For $r \in \mathbb R_{>0}=(0,+ \infty)$, define a function $r^{*}: \mathbb R^3 \to \mathbb R^3$ as $r^{*}(\mathbf x ) = r \mathbf x$, and define the sets:
$$ \displaystyle W = \bigcup_{0 \mathop < r \mathop \le 1} r^{*}(A)$$ $$ \displaystyle X = \bigcup_{0 \mathop < r \mathop \le 1} r^{*}(B)$$ $$\displaystyle Y = \bigcup_{0 \mathop < r \mathop \le 1} r^{*}(C)$$ $$\displaystyle Z = \bigcup_{0 \mathop < r \mathop \le 1} r^{*}(D)$$
Let $T = W \cup Z \cup \left\{{ \mathbf 0 }\right\}$.
Since $A$ and $B \cup C$ are congruent, then this means $W$ and $X \cup Y$ are clearly congruent, hence $W$ and $X \cup Y$ are equidecomposable.
Since $X$ and $Y$ are congruent, and $W$ and $X$ are congruent, $X \cup Y$ and $W \cup X$ are equidecomposable.
$W$ and $X \cup Y$ as well as $X$ and $W$ are congruent, so $W \cup X$ and $W \cup X \cup Y$ are equidecomposable.
Hence $W$ and $W \cup X \cup Y$ are equidecomposable, by Equidecomposability is Equivalence Relation.
So $T$ and $\mathbb D^3$ are equidecomposable, from Equidecomposability Unaffected by Union.
Similarly we find $X$, $Y$, and $W \cup X \cup Y$ are equidecomposable.
(*)
Since $D$ is only countable, but $\mathbb{SO}(3)$ is not, we have:
$$ \exists \phi \in \mathbb{SO} (3): \phi (D) \subset A \cup B \cup C $$
so that $I = \phi \left({D}\right) \subset W \cup X \cup Y$.
Since $X$ and $W \cup X \cup Y$ are equidecomposable, by a theorem on equidecomposability and subsets, $\exists H \subseteq X$ such that $H$ and $I$ are equidecomposable.
Finally, let $p \in X - H$ be a point and define $S = Y \cup H \cup \left\{{p}\right\}$.
Since:
$Y$, $W \cup X \cup Y$
$H$, $Z$
$\left\{{0}\right\}$, $\left\{{p}\right\}$
are all equidecomposable in pairs, $S$ and $\mathbb B^3$ are equidecomposable by Equidecomposability Unaffected by Union.

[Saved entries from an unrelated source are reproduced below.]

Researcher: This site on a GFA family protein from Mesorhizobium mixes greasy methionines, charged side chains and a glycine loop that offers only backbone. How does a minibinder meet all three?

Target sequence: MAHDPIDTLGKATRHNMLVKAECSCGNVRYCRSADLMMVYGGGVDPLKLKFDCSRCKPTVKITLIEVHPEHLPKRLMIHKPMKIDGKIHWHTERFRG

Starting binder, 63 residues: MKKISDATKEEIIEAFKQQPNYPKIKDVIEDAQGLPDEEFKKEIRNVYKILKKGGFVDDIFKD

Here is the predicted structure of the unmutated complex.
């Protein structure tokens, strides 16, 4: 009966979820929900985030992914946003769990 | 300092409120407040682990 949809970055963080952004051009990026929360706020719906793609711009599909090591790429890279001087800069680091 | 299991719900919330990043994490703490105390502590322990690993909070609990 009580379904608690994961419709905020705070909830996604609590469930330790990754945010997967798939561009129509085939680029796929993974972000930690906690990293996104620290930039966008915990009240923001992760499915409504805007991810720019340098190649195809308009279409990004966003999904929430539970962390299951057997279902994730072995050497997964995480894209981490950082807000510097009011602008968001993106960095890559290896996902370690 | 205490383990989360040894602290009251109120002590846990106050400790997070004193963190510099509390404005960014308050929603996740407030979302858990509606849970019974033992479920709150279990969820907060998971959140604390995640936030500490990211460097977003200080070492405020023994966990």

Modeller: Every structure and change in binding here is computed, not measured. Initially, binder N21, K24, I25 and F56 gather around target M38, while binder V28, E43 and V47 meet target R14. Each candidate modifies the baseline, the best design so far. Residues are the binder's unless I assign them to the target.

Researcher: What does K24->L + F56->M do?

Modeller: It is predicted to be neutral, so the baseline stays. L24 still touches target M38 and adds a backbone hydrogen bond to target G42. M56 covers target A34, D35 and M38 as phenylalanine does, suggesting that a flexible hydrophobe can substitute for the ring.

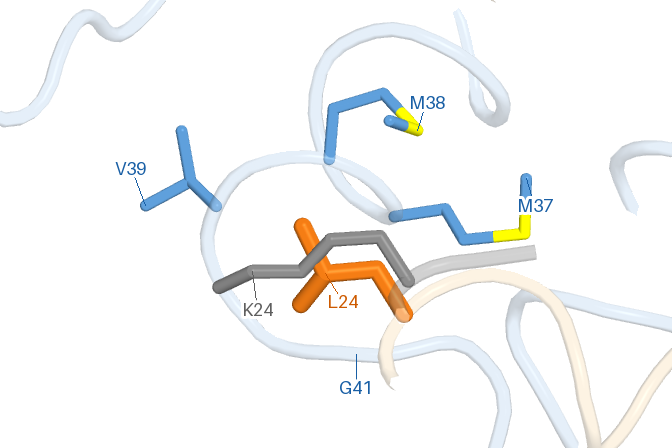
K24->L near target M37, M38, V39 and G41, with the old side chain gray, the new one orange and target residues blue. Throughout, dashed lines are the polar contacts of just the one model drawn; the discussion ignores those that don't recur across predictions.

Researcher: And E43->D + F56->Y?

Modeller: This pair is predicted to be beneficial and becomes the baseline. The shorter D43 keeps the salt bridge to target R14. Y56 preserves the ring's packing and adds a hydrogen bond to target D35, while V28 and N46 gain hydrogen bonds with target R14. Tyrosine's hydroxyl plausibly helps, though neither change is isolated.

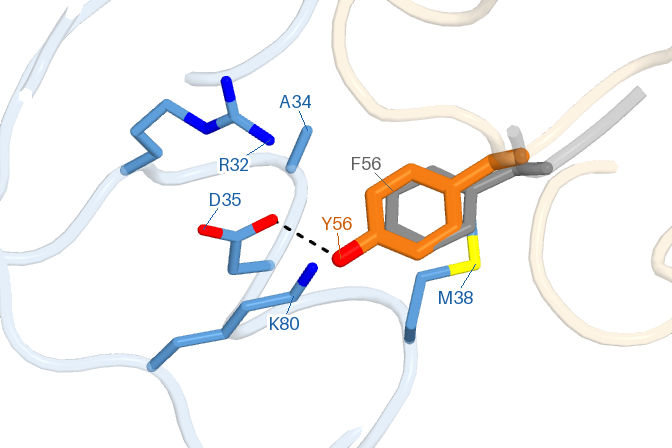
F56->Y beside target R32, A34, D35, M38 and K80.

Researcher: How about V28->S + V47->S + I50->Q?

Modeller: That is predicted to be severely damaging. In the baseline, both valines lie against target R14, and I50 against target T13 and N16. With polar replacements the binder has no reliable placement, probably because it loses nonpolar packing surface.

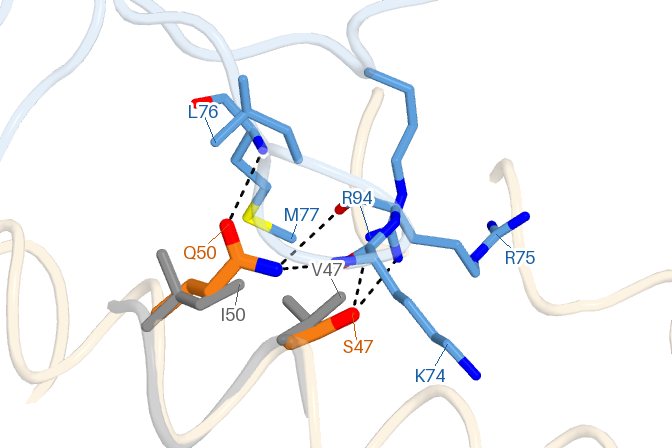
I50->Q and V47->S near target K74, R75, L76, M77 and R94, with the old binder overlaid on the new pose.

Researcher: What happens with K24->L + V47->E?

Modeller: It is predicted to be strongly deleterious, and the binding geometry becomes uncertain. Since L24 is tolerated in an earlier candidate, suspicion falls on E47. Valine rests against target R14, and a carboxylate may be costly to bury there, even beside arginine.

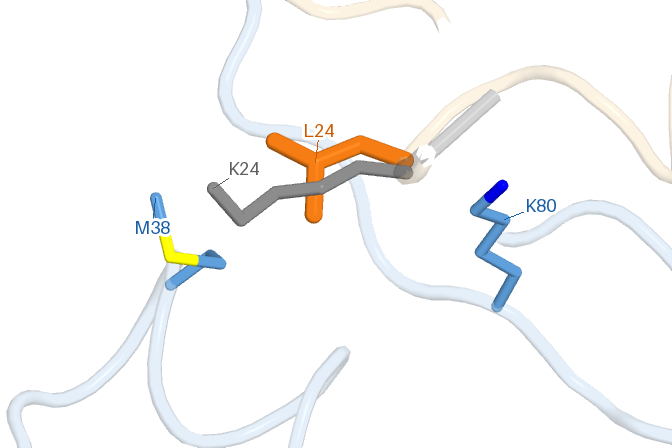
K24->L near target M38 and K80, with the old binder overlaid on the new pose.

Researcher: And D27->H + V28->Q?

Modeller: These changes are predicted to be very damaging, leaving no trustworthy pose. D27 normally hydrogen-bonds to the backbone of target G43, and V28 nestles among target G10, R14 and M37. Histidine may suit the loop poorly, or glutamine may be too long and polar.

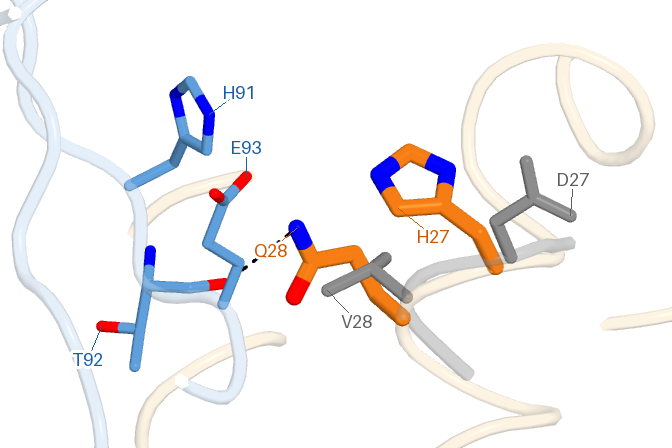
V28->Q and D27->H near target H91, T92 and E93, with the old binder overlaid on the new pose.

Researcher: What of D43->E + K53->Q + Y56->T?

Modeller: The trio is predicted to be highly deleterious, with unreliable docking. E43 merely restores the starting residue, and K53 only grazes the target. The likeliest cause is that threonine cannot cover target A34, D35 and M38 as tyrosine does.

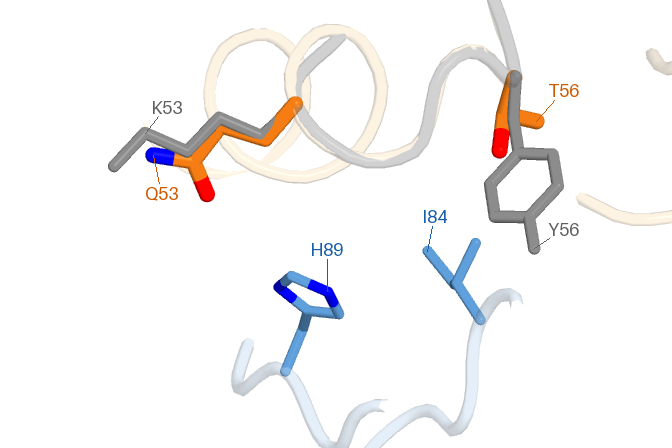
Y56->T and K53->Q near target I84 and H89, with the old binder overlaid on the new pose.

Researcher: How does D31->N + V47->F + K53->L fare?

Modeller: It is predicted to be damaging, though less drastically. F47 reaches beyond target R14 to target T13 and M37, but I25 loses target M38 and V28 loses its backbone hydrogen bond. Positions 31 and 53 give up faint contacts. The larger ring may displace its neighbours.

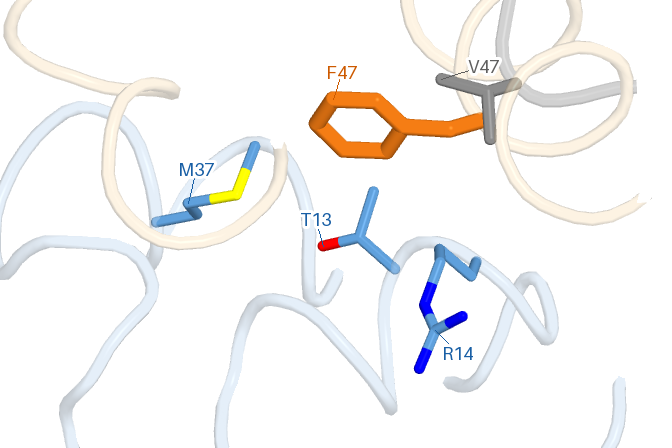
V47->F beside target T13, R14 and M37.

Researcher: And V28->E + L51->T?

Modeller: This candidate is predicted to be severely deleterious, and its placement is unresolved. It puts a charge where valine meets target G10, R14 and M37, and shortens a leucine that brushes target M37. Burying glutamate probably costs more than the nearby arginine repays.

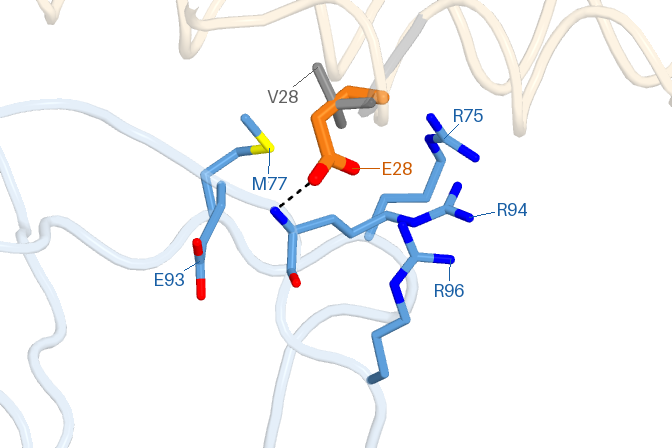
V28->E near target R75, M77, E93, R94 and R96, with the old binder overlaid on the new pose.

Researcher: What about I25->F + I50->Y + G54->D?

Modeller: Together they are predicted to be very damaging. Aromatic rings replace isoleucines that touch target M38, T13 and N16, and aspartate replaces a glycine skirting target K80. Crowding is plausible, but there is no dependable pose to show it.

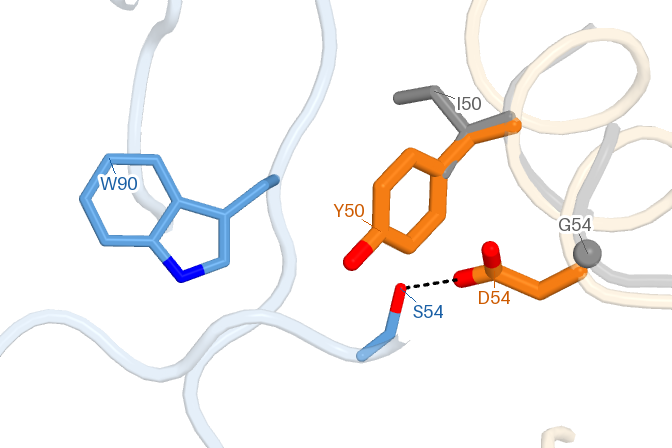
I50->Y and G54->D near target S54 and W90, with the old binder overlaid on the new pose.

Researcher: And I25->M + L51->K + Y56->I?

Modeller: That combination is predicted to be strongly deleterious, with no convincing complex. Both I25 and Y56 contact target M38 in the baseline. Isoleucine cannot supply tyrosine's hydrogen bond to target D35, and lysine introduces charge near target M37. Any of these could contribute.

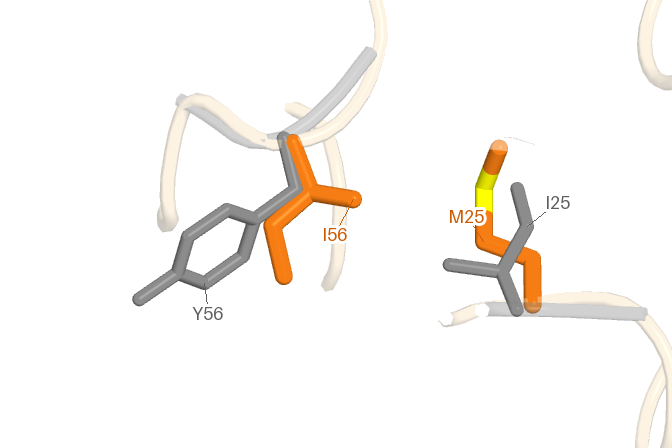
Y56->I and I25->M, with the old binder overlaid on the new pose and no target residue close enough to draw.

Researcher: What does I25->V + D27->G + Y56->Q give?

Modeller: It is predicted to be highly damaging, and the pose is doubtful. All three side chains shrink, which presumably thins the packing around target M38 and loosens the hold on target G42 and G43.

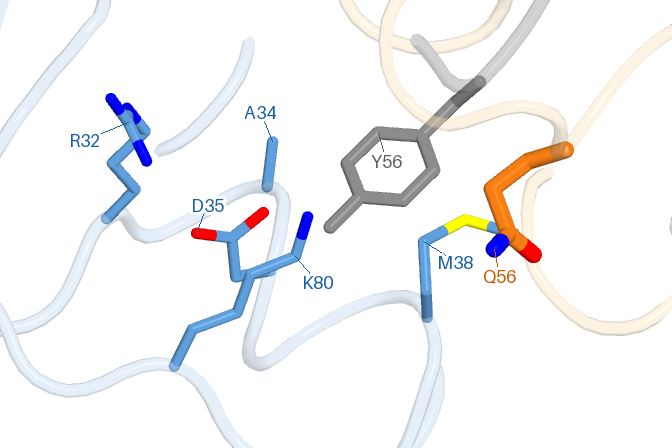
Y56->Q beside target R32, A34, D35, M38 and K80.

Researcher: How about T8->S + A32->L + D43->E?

Since $D^3$ and $\mathbb D^3$ are congruent, $D^3$ and $S$ are equidecomposable, from Equidecomposability is Equivalence Relation.
By Equidecomposability Unaffected by Union, $T \cup S$ and $\mathbb D^3 \cup D^3$ are equidecomposable.
Hence $T \cup S \subseteq \mathbb D^3 \subset \mathbb D^3 \cup D^3$ are equidecomposable and so, by the chain property of equidecomposability, $\mathbb D^3$ and $\mathbb D^3 \cup D^3$ are equidecomposable.
This is a complete proof of the BT paradox which i have a lot of questions about. I think i understand everything until the (*).
What does the $\mathbb{SO}(3)$ mean???
Also if two sets are congruent, does that mean they are equidecomposable? Because it seems like that is what it is above (*).